Buchner will be better in 2023 after a full season under his belt. I believe Freeman understands this and will not seek out a graduate transfer to push him to the bench this season. Although he is sure to make mistakes, Buchner is a confident leader who will take the Irish as far as he can this year. The results may be surprisingly good to many of us if he can avoid injuries that cause him to miss time.
Not only is the roster thin at this position, but there are few if any sure things. Two of three veterans will probably not be ready when the season starts. Avery Davis and Joe Wilkins are rehabilitating knee injuries suffered in 2021 and only Braden Lenzy is fully healthy. Lenzy has worked hard this spring to become the team’s primary target. He had a couple of nice receptions in the Blue & Gold game but remains a work in progress both as a route runner and with overall consistency.
The rest of the production must come from very young players. Lorenzo Styles is the best of this group. His considerable talents were on display late last season, especially after Davis went down. Styles did not make an impact during the Blue & Gold game, but that may have been by design. Freeman and Rees do not want to give Ohio State a preview of what will happen in September.
Deion Colzie and Jayden Thomas are two players who will be counted upon to contribute as sophomores this fall. Both are talented but lack consistency and polish. Incoming freshman Tobias Merriweather is a highly rated recruit and possible future star but he won’t arrive in South Bend until the summer.
The Irish are in trouble until Davis and Wilkins return to the rotation. Until then, there is no obvious solution on third and long when Mayer is double covered.
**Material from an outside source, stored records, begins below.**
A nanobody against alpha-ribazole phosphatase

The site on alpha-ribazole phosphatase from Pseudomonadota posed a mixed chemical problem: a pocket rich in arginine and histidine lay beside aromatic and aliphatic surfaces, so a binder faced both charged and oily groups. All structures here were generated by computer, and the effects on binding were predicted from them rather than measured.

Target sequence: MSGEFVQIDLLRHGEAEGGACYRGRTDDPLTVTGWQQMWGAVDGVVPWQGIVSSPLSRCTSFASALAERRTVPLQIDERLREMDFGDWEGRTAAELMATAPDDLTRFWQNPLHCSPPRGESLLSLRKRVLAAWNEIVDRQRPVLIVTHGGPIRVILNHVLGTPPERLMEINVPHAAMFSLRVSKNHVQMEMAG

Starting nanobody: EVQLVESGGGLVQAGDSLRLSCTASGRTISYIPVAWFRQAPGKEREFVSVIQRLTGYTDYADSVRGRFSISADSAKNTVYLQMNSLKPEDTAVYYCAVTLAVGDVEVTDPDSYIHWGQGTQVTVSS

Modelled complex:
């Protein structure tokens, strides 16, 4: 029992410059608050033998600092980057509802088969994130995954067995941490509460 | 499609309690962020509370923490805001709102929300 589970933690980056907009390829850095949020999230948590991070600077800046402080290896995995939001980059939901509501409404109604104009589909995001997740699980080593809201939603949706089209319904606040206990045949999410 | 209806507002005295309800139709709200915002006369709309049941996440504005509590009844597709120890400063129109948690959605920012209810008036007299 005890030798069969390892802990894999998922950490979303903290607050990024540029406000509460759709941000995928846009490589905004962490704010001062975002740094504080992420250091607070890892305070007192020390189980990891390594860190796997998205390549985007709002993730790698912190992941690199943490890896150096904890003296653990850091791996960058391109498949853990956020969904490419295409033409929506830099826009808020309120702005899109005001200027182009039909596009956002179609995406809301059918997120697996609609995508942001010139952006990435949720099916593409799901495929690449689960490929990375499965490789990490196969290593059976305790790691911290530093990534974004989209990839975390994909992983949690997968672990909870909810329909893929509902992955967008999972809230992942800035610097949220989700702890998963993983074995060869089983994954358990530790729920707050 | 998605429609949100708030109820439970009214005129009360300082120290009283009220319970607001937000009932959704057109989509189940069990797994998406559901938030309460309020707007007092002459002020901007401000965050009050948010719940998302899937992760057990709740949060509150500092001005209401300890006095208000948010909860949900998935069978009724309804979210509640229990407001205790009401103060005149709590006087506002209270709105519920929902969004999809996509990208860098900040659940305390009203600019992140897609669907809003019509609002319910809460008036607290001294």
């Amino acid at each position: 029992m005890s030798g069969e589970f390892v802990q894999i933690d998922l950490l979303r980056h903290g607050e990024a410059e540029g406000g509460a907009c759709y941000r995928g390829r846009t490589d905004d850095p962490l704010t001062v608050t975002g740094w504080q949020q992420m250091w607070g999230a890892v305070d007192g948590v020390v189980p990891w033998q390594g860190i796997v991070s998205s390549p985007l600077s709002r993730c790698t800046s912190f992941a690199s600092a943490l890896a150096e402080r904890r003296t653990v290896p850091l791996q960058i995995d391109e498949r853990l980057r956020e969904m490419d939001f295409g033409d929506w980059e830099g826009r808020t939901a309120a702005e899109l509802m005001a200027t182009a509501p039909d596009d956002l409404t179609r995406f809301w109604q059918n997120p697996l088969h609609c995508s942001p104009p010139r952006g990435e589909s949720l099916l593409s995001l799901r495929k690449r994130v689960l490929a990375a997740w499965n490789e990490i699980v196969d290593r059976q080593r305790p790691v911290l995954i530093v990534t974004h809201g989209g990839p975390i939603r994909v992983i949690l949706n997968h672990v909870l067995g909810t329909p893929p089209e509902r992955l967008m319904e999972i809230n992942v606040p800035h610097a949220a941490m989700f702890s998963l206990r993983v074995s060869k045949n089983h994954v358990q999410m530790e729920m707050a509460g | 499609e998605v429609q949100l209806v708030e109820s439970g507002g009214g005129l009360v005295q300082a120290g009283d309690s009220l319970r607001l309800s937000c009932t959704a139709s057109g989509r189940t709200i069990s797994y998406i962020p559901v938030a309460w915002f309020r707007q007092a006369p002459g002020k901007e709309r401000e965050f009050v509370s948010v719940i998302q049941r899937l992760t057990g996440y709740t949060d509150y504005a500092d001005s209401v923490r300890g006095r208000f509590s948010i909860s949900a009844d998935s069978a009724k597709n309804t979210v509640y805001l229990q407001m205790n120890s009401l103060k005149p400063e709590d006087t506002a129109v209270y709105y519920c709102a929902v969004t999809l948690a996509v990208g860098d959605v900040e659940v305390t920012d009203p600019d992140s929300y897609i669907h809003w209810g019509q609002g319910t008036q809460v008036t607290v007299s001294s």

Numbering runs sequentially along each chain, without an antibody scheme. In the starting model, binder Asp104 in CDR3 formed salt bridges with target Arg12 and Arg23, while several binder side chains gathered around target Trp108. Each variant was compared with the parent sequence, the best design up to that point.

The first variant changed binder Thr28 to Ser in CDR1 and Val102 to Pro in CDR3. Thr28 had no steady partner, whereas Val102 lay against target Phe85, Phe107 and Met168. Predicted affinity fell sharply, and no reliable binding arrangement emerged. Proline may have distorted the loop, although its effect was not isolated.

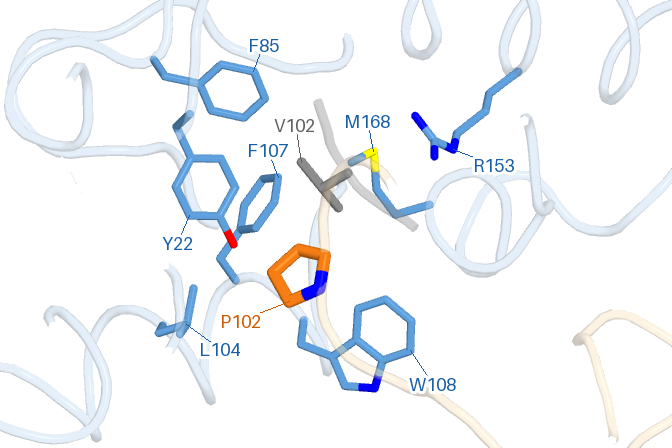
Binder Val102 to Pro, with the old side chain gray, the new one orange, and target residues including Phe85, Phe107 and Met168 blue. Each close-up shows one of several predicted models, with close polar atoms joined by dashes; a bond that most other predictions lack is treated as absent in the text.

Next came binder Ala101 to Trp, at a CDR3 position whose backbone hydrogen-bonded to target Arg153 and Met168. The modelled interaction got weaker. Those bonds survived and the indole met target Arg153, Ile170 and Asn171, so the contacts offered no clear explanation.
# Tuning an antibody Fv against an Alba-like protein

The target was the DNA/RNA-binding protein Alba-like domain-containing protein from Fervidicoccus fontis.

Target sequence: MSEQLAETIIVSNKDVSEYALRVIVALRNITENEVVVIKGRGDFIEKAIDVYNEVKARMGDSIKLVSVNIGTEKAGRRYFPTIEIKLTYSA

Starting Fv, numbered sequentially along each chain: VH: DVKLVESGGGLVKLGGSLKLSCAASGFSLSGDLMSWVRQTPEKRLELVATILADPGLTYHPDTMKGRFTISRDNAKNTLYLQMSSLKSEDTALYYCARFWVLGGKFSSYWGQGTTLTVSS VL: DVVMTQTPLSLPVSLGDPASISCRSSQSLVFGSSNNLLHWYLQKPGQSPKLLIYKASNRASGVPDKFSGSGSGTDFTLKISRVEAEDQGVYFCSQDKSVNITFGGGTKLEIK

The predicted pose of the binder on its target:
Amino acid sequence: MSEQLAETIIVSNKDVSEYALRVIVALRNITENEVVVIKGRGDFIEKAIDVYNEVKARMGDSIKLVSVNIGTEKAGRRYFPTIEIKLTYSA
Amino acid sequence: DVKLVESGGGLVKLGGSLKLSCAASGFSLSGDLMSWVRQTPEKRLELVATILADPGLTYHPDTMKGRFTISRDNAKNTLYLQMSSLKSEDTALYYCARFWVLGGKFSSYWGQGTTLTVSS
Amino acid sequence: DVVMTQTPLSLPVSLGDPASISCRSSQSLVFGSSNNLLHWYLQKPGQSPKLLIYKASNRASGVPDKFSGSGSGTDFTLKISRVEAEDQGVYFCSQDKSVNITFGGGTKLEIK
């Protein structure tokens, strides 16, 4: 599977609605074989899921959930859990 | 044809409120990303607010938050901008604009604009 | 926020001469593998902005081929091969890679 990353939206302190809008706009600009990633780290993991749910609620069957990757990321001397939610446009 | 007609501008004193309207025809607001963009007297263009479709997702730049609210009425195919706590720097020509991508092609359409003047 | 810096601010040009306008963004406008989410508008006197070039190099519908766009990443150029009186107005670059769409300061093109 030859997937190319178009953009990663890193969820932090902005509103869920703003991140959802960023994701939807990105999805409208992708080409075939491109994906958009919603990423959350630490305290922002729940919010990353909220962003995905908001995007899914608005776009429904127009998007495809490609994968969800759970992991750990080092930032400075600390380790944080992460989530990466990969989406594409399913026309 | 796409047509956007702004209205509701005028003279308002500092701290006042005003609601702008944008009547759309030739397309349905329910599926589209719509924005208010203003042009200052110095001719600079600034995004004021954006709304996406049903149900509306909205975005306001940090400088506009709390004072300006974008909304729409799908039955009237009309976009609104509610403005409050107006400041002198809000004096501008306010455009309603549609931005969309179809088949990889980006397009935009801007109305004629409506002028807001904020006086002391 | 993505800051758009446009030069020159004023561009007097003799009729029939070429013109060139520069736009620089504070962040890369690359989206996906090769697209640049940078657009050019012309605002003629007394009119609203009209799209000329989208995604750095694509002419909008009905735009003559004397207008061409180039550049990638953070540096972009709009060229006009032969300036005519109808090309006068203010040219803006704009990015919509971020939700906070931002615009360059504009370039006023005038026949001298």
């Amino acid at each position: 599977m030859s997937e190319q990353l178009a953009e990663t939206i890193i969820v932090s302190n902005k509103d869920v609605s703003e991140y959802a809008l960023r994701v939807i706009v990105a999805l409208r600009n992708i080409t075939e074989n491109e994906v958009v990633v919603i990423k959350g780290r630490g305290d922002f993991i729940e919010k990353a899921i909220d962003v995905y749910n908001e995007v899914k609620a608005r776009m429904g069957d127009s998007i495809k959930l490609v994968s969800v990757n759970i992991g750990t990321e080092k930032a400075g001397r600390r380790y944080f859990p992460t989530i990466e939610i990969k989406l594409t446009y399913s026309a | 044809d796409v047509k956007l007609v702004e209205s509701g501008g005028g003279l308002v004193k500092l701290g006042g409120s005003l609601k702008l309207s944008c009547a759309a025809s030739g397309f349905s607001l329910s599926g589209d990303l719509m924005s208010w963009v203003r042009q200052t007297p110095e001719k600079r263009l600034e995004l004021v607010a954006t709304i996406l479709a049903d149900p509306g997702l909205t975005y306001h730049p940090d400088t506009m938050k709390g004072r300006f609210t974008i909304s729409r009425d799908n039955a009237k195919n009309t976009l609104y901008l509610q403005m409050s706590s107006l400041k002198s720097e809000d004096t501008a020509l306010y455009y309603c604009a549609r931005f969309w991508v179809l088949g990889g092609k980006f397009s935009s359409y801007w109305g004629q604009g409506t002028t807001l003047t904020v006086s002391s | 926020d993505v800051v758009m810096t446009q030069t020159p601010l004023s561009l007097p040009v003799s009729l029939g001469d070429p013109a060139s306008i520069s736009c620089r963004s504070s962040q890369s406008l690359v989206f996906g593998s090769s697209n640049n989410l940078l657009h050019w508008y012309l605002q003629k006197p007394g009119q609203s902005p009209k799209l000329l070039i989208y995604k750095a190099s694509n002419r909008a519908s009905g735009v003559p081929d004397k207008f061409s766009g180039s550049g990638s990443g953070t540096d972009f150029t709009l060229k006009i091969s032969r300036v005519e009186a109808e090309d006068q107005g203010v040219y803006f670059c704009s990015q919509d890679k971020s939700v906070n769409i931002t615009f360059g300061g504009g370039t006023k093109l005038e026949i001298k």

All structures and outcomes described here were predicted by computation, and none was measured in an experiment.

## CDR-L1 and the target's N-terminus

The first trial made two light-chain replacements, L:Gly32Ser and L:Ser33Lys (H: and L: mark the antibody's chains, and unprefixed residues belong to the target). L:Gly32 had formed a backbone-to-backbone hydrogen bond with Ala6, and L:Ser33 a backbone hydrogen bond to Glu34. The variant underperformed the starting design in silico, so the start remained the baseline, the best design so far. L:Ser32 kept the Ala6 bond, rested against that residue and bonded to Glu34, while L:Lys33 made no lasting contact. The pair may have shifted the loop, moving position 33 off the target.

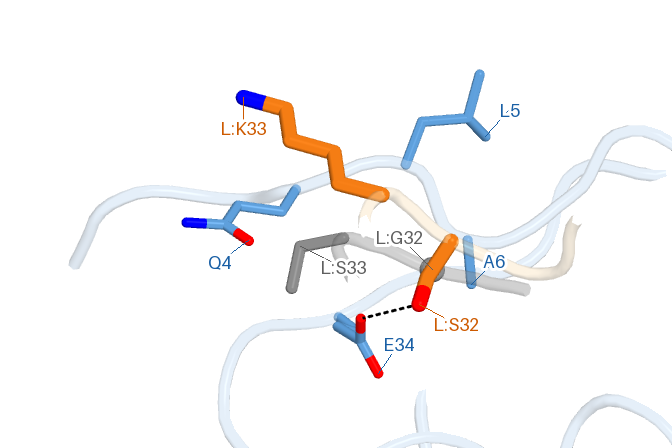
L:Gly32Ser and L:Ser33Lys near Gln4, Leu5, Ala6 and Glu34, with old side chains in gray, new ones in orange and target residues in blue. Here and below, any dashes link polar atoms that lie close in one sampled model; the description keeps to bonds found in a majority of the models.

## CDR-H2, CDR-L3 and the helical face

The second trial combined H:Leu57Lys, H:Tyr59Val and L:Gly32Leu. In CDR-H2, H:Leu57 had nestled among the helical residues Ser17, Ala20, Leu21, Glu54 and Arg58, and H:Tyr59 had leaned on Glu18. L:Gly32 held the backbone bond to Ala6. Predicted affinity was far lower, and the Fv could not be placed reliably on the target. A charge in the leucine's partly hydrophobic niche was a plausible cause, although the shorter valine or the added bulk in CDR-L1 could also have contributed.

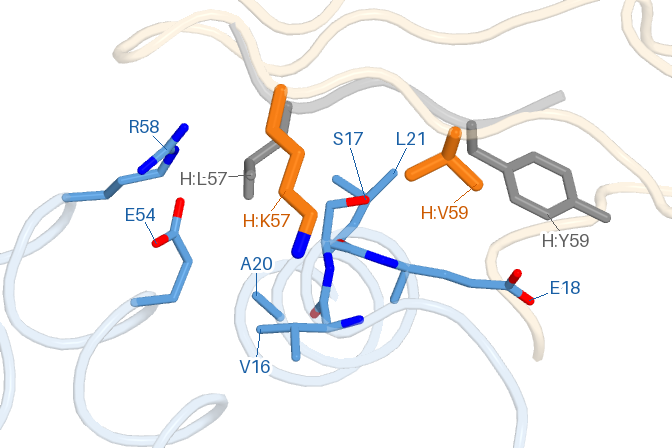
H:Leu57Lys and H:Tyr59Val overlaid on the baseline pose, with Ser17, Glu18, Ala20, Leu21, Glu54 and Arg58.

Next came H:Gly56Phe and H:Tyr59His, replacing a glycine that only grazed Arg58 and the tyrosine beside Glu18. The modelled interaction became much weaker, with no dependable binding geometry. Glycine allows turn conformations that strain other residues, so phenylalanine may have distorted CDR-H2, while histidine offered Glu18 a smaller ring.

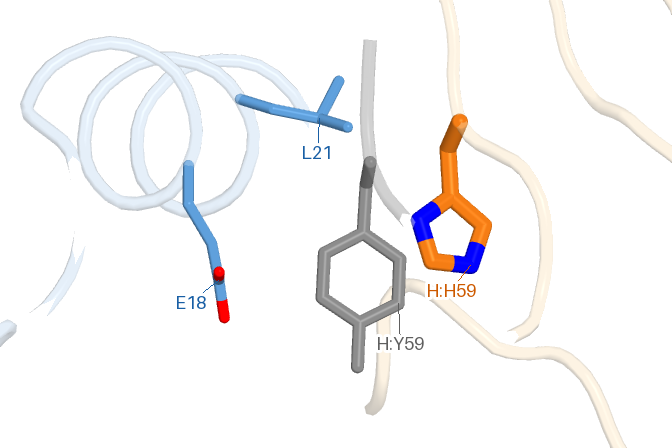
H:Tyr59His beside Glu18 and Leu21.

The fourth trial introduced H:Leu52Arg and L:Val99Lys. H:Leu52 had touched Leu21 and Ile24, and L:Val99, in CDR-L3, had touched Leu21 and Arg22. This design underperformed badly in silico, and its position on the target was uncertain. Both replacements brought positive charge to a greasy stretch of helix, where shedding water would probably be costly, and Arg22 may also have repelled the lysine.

Lenzy has outstanding speed but has not used it to get open with regularity during his four years in the program. The rest of the group is a collection of question marks. Can Styles advance from a promising freshman to a sophomore mainstay? Can Colzie or Thomas earn the trust of the coaches and quarterback? Is Merriweather physically ready to contribute at this level?
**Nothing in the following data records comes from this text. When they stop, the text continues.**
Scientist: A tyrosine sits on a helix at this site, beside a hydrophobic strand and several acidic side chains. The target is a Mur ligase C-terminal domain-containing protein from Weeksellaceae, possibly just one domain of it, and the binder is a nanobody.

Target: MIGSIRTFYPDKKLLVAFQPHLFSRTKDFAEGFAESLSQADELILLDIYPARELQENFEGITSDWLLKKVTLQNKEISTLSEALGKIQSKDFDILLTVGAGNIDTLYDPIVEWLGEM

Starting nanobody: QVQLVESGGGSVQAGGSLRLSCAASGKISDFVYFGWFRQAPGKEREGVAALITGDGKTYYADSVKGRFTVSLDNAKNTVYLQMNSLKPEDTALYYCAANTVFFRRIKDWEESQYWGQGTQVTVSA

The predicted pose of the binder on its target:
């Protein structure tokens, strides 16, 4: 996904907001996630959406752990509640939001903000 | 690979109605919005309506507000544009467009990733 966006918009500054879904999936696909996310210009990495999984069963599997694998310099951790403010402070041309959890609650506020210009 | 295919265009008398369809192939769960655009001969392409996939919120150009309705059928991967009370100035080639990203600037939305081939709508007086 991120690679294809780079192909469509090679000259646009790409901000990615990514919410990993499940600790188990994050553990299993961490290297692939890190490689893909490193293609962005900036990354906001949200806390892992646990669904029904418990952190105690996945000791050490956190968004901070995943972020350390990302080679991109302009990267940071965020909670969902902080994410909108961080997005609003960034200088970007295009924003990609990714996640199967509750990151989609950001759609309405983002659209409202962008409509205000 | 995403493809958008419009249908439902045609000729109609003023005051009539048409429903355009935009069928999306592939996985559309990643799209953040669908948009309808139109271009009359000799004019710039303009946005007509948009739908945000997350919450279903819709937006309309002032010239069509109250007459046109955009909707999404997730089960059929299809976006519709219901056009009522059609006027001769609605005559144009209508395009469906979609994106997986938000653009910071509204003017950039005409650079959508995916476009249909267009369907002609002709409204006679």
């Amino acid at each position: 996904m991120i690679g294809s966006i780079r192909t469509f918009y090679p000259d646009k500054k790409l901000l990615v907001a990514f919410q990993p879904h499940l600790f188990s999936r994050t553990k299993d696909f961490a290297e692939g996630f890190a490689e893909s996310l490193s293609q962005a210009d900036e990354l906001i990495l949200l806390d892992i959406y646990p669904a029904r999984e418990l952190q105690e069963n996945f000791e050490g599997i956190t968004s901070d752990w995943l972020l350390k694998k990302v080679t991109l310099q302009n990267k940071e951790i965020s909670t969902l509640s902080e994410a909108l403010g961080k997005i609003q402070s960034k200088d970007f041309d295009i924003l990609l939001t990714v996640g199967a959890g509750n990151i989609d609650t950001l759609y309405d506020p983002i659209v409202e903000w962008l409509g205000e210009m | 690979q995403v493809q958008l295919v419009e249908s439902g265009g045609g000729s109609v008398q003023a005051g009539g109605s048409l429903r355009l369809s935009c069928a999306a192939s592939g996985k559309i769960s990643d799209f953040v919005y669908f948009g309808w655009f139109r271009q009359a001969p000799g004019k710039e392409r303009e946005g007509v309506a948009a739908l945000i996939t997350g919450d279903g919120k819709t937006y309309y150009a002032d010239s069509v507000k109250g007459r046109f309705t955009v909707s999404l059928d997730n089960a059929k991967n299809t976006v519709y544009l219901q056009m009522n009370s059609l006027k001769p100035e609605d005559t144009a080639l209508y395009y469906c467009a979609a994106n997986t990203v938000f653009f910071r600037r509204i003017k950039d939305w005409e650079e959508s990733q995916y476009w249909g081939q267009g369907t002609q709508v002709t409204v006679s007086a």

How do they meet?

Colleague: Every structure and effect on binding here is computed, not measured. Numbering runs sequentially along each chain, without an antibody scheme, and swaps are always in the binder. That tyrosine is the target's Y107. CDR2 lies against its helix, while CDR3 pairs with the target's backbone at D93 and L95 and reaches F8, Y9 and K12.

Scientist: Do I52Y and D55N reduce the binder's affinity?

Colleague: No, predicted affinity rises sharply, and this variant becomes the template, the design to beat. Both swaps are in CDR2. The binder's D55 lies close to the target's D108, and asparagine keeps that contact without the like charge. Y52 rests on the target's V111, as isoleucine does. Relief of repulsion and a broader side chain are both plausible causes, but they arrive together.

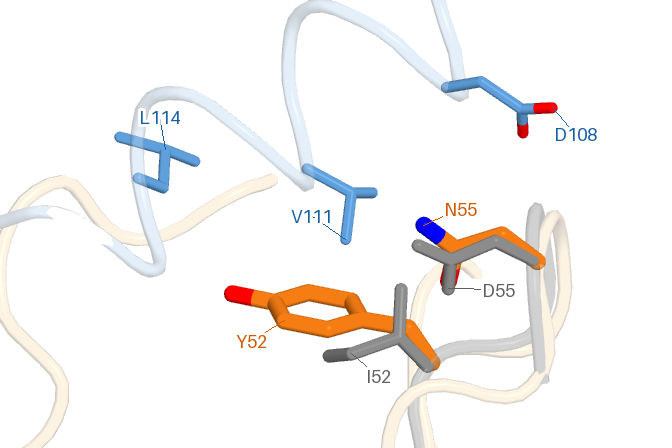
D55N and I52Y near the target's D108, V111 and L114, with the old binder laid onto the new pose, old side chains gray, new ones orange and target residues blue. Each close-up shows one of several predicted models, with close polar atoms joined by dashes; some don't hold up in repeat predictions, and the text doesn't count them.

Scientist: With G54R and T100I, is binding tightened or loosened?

The situation begs for at least one transfer candidate. Two would be better if they are proven commodities. This is not the best way to run a program, but desperate times call for desperate measures.
A scary scenario for Notre Dame fans is that Buchner will play well while a couple of young receivers emerge, but the team will still lose key games for lack of a reliable place kicker. It might happen. The Irish had more kickers on the field this spring than a soccer team, but none of them could put the ball through the uprights.
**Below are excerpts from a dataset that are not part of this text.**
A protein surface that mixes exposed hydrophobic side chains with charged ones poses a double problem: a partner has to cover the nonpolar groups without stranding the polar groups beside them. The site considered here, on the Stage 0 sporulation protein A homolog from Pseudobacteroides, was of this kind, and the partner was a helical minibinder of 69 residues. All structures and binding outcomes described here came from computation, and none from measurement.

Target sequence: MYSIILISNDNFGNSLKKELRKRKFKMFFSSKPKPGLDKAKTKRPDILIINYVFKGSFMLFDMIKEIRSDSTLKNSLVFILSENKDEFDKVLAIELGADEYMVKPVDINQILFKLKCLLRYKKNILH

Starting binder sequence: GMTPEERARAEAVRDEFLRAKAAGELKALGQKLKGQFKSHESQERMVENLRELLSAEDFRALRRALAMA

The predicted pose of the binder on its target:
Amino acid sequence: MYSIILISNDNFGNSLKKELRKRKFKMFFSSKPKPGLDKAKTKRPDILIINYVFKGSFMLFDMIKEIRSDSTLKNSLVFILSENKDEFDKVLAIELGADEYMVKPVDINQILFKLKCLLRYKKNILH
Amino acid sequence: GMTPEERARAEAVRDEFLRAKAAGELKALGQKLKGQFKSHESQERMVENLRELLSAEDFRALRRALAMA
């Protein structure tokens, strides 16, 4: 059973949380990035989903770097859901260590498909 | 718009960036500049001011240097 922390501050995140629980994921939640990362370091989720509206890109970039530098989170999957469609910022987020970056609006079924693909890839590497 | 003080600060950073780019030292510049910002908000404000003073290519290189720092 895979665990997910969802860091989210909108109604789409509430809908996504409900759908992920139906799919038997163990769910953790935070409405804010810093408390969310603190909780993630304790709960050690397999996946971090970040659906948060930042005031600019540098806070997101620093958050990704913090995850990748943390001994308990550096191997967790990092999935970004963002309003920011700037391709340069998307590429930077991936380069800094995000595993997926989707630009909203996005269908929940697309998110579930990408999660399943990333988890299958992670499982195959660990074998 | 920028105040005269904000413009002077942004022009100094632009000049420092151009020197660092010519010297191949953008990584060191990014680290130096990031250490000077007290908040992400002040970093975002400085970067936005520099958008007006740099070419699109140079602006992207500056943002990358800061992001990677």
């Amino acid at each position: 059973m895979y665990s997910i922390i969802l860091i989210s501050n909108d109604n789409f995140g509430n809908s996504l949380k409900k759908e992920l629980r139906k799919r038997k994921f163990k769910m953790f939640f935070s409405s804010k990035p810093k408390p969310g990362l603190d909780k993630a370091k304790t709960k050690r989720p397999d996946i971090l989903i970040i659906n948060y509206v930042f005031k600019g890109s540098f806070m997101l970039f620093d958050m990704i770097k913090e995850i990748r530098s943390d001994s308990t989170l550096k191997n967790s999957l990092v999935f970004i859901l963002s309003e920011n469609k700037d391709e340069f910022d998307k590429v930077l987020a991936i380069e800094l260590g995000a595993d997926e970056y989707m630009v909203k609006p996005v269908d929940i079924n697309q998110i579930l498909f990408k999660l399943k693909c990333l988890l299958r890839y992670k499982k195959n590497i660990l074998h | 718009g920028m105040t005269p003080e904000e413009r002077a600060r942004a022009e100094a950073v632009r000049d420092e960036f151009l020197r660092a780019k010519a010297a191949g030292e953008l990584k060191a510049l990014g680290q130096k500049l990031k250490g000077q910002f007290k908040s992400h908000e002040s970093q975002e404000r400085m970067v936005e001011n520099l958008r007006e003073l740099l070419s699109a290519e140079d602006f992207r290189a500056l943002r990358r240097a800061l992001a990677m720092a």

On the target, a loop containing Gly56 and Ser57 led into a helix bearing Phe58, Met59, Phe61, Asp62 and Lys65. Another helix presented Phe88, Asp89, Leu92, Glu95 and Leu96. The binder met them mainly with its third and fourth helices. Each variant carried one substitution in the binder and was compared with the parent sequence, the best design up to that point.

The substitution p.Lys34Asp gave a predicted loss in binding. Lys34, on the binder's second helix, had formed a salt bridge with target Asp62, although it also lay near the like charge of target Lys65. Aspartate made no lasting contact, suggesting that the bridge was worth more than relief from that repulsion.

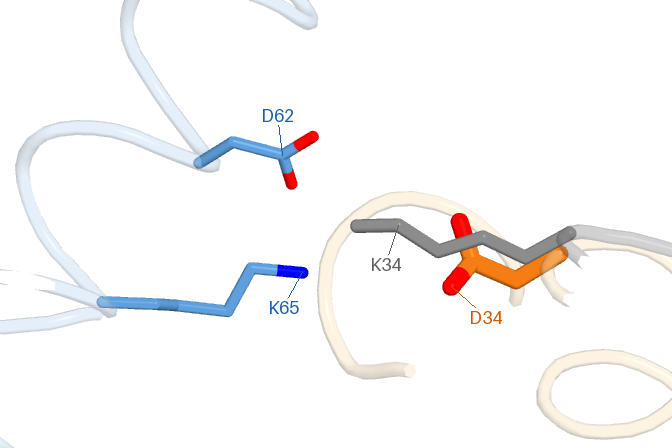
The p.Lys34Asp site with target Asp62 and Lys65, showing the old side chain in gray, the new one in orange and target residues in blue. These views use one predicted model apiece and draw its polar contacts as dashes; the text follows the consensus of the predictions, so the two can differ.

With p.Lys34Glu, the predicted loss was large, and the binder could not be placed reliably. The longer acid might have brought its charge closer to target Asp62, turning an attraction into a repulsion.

Sophomore Josh Bryan and Graduate Transfer Blake Grupe combined to hit one of four field goals in the Blue & Gold game. The 14 practices that preceded this open scrimmage did not yield much better results. Since Freeman already dipped into the transfer market for Grupe, he may be reluctant to do it again. The only path available today is for Special Teams Coach Brian Mason to work with this pair or others if necessary until a reasonable level of competence is achieved.
There is a danger this won’t happen at all, but realistically the kicking game will remain one of the weakest areas on the team no matter what happens during the summer. Right now the best solution for the team is to score more touchdowns.
P.S. The punting game is almost as bad, at least for the moment. Help will arrive this summer when Graduate Transfer Jon Sot arrives from Harvard. As of now he remains an unknown commodity although punting skills are transferable regardless of the level of competition.